Entries supplied below:

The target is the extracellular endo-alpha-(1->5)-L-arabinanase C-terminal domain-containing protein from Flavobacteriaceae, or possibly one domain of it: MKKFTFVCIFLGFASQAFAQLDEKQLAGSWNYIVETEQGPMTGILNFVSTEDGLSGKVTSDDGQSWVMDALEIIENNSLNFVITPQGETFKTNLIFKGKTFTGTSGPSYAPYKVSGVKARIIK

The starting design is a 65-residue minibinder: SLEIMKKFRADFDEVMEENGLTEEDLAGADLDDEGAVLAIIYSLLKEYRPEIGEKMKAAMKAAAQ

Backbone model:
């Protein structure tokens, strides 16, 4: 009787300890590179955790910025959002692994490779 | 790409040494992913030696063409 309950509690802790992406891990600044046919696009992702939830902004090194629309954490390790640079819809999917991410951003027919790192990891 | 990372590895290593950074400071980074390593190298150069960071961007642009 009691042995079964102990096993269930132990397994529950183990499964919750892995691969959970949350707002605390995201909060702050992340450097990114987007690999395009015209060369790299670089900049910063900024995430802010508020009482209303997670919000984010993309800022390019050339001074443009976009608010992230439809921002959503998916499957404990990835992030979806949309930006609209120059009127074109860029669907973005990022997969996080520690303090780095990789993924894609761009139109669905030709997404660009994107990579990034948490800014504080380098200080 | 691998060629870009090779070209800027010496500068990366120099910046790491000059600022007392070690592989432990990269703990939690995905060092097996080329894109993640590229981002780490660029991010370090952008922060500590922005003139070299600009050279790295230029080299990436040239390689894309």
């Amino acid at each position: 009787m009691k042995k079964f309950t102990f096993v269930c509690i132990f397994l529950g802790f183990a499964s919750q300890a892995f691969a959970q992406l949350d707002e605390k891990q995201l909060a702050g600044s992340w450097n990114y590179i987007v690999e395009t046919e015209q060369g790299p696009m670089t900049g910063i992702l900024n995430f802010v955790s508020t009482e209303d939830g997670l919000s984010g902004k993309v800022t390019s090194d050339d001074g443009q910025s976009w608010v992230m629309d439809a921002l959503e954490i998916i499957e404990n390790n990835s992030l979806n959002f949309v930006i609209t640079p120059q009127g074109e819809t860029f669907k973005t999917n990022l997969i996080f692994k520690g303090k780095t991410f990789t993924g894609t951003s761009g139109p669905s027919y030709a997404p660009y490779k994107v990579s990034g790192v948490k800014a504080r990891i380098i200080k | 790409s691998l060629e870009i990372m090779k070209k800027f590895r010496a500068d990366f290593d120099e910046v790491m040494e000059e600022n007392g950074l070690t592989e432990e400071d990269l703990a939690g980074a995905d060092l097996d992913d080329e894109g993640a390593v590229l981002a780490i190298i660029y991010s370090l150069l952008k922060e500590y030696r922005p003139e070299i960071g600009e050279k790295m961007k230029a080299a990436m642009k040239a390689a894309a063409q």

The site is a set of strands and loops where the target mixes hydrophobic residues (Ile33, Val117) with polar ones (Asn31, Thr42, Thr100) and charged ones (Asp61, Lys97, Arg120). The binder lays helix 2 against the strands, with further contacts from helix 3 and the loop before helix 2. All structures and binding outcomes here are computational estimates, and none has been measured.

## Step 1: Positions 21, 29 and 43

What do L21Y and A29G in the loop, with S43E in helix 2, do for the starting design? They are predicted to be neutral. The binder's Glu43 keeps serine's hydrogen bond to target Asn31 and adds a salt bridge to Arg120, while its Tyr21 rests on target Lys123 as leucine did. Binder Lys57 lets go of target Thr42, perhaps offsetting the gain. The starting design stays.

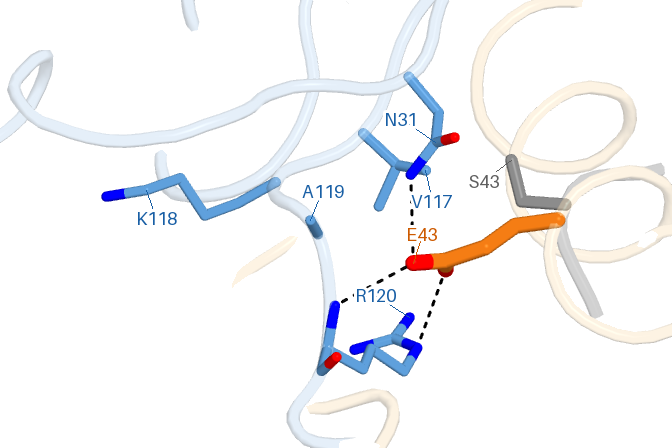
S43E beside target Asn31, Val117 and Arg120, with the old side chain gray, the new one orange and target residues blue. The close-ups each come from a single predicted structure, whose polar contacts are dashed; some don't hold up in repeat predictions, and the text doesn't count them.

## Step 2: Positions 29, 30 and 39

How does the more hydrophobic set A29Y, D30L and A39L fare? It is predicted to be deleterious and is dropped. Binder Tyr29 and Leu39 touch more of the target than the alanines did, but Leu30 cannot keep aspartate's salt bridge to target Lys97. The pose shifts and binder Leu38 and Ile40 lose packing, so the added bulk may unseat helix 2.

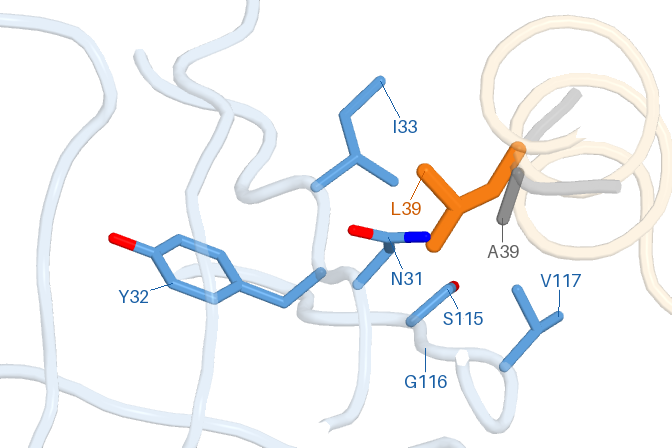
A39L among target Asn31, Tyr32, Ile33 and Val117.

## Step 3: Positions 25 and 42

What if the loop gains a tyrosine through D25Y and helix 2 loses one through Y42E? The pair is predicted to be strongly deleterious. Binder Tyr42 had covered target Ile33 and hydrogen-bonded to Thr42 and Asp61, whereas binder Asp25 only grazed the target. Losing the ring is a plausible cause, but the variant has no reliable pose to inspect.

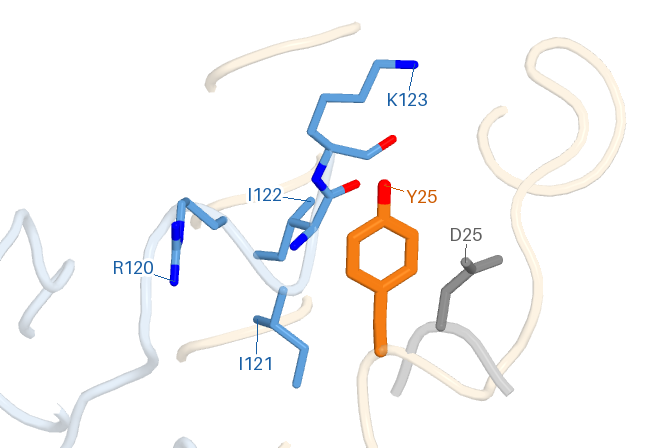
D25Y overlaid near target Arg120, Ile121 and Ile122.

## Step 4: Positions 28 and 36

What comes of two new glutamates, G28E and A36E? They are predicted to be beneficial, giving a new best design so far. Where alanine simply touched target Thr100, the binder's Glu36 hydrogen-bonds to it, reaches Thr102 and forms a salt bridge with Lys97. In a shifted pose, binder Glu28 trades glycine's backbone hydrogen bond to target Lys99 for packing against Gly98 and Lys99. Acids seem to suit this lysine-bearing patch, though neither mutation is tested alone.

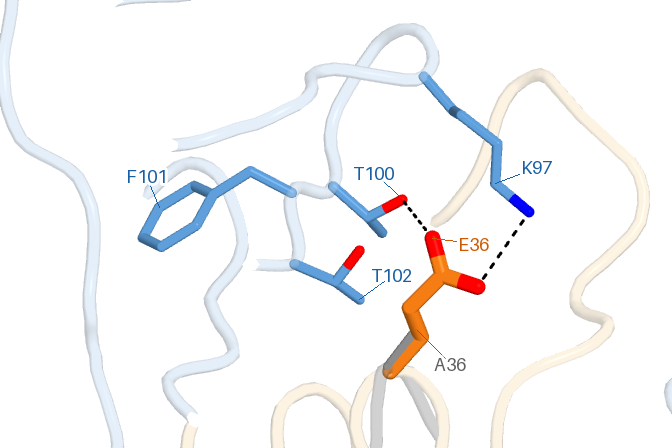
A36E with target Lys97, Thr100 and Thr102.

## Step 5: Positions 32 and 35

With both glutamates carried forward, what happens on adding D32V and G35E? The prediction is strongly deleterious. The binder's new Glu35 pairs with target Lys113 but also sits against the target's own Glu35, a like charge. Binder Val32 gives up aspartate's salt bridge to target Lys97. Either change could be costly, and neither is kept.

End of Entries supplied.

Aim of the task :: Report each line of the data that includes the string "Positions".

Output of the exercise ::
## Step 1: Positions 21, 29 and 43
## Step 2: Positions 29, 30 and 39
## Step 3: Positions 25 and 42
## Step 4: Positions 28 and 36
## Step 5: Positions 32 and 35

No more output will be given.